Despite Prime Minister Justin Trudeau’s efforts to legalize marijuana, Canadian travellers must be warned that carrying it into the US is hazardous business.
The US border is a federal jurisdiction, controlled by the State Department, and the importation of marijuana—whether commercially or in small amounts for personal use—is illegal and can get you turned back at the border. Moreover, if, under questioning by the customs and border protection agent, you admit or even give the suspicion that you have ever used pot, even for medical purposes, you can be barred from entering the US forever.
If that sounds extreme, understand that it has happened. Leave your “legalize marijuana” t-shirts at home as wearing them would be quite enough for an agent to turn you away. He or she doesn’t need to justify the action. Border agents have the authority to bar your entry for a multitude of reasons they don’t have to explain to you.
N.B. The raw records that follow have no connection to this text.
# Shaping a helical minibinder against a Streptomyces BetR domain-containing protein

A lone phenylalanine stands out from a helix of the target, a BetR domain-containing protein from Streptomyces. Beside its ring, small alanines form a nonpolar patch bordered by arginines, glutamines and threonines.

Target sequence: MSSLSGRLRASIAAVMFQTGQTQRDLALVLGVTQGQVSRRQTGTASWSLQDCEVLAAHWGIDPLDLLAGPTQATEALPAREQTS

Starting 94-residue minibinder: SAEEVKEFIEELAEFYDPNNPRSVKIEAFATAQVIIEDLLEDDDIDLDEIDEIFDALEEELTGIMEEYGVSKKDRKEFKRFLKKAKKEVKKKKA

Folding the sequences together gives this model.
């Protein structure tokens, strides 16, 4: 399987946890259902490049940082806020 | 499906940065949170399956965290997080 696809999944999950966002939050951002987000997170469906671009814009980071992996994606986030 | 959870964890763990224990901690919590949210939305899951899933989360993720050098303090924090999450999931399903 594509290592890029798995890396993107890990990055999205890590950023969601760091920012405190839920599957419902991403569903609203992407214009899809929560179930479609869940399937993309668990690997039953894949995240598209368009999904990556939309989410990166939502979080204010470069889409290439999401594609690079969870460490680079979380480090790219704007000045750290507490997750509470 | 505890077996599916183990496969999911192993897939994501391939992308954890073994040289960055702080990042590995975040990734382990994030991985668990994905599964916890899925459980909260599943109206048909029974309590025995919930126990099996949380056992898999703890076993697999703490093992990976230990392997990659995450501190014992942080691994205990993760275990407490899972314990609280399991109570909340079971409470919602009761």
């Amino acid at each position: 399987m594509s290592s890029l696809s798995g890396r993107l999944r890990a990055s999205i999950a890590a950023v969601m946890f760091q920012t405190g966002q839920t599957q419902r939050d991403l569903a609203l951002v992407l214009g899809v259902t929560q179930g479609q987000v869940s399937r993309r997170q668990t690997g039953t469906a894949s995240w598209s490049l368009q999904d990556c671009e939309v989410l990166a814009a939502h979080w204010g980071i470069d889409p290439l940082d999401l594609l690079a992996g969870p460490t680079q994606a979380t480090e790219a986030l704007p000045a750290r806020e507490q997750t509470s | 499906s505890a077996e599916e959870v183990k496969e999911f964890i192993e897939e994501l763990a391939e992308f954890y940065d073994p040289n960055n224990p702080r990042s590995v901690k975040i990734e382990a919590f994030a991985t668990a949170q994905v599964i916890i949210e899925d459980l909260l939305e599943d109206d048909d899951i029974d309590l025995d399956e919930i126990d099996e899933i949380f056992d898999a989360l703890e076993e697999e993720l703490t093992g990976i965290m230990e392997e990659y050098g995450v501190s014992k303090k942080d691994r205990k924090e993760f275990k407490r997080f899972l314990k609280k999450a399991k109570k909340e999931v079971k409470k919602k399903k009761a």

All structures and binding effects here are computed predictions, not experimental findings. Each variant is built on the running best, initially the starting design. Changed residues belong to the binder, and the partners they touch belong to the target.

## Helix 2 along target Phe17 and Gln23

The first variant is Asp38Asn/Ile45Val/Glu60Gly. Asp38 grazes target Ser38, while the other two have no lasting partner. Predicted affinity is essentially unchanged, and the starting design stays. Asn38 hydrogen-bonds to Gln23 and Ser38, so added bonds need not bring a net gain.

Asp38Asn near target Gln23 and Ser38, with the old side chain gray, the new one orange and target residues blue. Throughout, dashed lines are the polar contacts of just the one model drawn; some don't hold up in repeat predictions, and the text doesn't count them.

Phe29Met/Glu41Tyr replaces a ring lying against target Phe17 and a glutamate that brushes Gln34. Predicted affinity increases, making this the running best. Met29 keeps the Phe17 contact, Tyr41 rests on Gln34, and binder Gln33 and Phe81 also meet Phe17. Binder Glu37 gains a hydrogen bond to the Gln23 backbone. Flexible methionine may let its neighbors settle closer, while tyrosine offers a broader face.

Marijuana use may be legal in Canada as a whole, but it is of no consequence to border protection agents. It is an illegal substance in the eyes of the federal government and no state law can supersede that. Neither can a plea that it is permissible under certain conditions in your country.
One nation’s laws are not necessarily binding on another. And when you enter another country, you must abide by the laws of that country: you are a guest.
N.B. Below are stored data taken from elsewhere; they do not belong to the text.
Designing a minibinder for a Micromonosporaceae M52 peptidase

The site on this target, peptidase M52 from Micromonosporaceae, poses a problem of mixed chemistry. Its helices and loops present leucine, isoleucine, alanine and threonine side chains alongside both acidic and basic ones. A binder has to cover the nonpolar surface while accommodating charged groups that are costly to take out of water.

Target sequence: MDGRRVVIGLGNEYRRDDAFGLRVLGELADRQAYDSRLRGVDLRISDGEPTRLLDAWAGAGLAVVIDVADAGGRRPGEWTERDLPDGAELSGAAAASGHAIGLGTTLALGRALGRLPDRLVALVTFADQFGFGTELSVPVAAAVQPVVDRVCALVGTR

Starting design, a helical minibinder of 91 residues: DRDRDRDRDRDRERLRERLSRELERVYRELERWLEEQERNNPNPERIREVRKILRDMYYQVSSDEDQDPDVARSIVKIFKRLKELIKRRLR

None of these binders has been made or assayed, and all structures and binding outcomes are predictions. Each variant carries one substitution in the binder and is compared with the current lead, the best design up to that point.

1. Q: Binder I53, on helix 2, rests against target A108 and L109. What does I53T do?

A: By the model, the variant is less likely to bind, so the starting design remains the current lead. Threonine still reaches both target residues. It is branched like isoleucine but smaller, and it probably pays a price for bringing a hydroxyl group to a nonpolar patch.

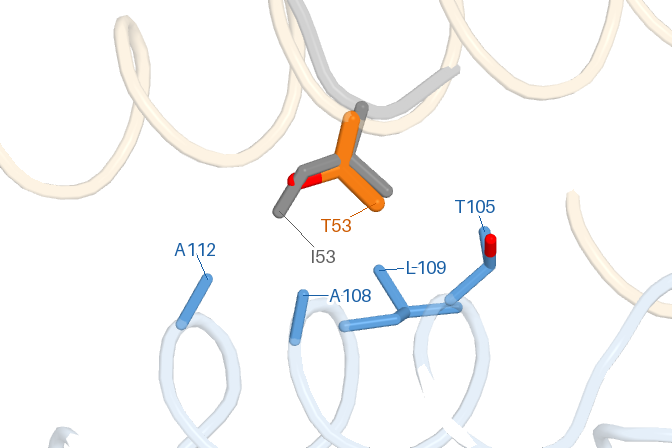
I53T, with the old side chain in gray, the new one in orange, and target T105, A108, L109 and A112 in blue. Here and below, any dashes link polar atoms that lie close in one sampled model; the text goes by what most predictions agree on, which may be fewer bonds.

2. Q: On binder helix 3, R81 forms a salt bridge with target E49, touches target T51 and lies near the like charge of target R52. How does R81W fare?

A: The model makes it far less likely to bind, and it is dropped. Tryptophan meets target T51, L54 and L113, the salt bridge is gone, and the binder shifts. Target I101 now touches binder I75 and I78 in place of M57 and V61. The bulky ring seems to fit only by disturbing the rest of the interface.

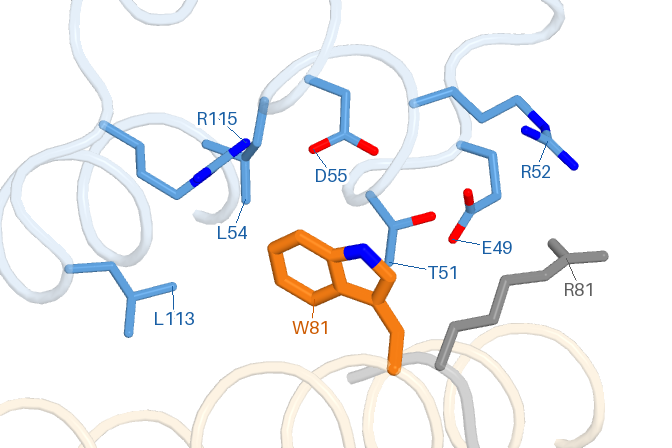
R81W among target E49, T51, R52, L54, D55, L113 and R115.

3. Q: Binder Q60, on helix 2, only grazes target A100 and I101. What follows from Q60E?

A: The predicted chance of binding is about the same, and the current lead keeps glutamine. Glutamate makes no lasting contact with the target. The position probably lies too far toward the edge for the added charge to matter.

The US has a massive drug abuse problem, now focused primarily on opioids. To enforce one set of laws on the southern border and another on the northern would be irrational, illogical and just plain politically unenforceable.
And to argue that marijuana is not an opioid, or is harmless, or is beneficial for some medical reasons and should not be linked with other more dangerous drugs, is an argument that has been going on for many generations.
So don’t make plans for packing away just a small amount in one of your shoes in case you can’t make a connection in Washington or California or Florida. The consequences can be severe beyond your belief.